Ja akurat zauważam ciekawą właściwość - o ile dla programistów miejsca pracy JESZCZE się znajdą (i będą to JESZCZE miejsca, gdzie da się zarobić godziwie i uczciwie), o tyle administratorzy w Krakowie (i głównie Ci z Krakowa) mogą myśleć o wyniesieniu się z tego miasta. Podziękujcie kolegom z województw sąsiednich - ostatnio oczekując na rozmowę kwalifikacyjną przysłuchałem się, jak dwaj koledzy z Rzeszowa rozmawiali o tym, który dłużej wracał po świętach. O ile jestem zwolennikiem otwartości i przepływu kapitału ludzkiego, o tyle nienormalną rzeczą jest, że większość lepszych stanowisk w tym mieście piastują osoby, które podatki płacą gdzie indziej. Kraków też ma swoich specjalistów - tyle, że są oni na bezrobociu albo już poza miastem :).
Jeśli chodzi o miejsca pracy - to jakie mamy w Krakowie możliwości? Na palcach obu rąk możemy policzyć korporacje - IBM (ostatnio w internecie głośno o aferze związanej z traktowaniem tam pracowników), Comarch (wszyscy wiedzą, jakie są opinie i jaka jest prawda), Capgemini (outsourcing), Motorola (adminów i sieciowców nie potrzebują, bo support zapewne w Indiach), Sabre (j/w)... Coś pominąłem?

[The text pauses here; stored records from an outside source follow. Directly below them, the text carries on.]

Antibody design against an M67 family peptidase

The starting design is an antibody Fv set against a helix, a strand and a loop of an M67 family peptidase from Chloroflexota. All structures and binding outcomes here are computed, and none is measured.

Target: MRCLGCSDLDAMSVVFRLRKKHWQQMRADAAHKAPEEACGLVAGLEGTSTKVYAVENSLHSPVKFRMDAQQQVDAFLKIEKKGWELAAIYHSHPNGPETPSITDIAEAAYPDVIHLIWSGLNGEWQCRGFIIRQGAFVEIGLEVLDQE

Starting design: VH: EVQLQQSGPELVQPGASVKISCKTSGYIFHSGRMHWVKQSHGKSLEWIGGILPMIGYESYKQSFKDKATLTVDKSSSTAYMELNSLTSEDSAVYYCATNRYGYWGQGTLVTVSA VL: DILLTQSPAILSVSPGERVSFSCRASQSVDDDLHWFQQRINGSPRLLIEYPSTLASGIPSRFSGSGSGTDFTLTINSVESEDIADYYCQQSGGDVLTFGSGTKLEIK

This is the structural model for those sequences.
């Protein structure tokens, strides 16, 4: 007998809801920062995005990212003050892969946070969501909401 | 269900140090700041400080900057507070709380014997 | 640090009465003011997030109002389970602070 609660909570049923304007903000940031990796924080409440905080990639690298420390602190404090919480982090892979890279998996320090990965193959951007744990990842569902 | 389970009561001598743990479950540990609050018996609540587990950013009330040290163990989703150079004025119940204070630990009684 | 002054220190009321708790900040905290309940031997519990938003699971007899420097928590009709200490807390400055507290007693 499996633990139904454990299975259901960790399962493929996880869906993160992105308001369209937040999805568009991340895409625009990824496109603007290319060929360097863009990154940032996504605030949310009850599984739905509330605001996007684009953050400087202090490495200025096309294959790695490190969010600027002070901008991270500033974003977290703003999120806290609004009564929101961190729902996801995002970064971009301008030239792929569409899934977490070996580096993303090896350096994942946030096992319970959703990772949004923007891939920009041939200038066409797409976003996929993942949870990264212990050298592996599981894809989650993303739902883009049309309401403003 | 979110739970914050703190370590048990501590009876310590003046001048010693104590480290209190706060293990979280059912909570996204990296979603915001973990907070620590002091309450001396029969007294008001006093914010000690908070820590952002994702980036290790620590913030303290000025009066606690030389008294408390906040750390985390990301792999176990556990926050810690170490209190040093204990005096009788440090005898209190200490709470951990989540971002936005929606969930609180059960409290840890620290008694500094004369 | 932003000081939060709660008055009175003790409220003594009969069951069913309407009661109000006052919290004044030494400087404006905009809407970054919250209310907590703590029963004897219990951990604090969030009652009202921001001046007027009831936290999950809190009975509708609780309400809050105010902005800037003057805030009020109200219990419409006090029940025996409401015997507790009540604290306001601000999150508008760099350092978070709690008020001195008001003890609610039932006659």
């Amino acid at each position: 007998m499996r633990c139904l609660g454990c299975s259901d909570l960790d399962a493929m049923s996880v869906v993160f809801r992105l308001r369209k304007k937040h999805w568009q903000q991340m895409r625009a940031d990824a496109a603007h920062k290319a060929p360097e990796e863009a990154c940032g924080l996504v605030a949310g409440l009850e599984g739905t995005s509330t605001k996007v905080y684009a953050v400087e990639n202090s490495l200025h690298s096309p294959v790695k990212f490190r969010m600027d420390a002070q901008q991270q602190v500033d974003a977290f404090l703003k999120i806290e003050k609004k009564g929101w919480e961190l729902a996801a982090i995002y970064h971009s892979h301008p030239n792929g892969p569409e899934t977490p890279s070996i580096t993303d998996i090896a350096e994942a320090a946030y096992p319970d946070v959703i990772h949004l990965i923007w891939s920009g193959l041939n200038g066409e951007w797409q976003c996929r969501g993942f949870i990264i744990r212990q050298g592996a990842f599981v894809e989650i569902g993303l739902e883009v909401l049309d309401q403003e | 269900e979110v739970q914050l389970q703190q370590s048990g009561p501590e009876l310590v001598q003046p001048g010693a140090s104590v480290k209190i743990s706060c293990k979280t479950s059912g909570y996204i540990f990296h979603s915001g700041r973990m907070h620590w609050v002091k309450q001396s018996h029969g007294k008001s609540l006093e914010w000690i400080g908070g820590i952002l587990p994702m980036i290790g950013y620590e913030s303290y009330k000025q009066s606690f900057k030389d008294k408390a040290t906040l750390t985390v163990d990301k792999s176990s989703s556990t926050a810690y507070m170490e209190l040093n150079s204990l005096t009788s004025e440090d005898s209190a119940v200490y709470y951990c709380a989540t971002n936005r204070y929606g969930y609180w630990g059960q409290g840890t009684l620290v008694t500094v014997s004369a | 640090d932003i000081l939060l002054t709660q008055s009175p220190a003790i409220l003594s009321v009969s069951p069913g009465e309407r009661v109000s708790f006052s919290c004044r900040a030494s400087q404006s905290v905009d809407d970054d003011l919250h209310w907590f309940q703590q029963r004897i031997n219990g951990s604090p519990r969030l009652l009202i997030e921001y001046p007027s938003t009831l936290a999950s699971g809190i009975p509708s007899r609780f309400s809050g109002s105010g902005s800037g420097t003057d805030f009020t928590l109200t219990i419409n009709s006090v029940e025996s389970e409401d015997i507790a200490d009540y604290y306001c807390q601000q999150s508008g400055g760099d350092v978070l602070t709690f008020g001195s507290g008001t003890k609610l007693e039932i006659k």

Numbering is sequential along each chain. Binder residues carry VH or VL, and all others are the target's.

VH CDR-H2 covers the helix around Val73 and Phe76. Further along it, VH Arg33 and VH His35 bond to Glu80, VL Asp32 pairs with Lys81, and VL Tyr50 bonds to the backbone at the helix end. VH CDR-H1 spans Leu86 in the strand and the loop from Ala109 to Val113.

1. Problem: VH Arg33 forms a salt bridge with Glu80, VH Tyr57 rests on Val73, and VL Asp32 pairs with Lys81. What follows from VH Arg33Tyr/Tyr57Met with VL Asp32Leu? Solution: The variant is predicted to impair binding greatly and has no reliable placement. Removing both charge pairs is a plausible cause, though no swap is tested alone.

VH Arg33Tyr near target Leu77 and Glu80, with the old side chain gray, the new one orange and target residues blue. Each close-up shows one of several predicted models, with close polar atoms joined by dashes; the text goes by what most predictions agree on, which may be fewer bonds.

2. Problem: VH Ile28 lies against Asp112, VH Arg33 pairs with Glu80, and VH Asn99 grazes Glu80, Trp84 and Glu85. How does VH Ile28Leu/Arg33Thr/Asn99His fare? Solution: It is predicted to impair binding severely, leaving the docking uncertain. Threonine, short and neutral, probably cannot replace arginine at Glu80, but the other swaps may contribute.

Jeżeli chodzi o ogłoszenia i oferty - ktoś, kto monitoruje stale rynek, wie, jak sprawa wygląda. Otóż zapewne znajdzie tam ogłoszenia od NetArtu (sprytnie ukrywającego się pod agencją, ale tak nieprofesjonalną, że w klauzuli o danych się ujawnili - gratulacje!), Cyclad, Lumesse (oni to sami nie wiedzą, czego chcą) czy Adecco (które bardzo mi zalazło za skórę nieprofesjonalnym podejściem i to już któryś raz, z tym że kiedyś był to inny oddział) rekrutujące np. dla Inpostu czy też inna pewna agencja z Podgórza prowadząca nabór do eCircle (tu akurat pani była bardzo miła, jeśli czyta - a mówiła, że przegląda Goldenline - to pozdrawiam). Zdarzają się ogłoszenia od mniejszych firm, ale one pojawiają się w regularnych odstępach czasu, co też świadczy o tym, że albo rotacja pracowników jest ogromna, albo rekrutacja jest lewa/ustawiona, albo warunki są nie do zaakceptowania.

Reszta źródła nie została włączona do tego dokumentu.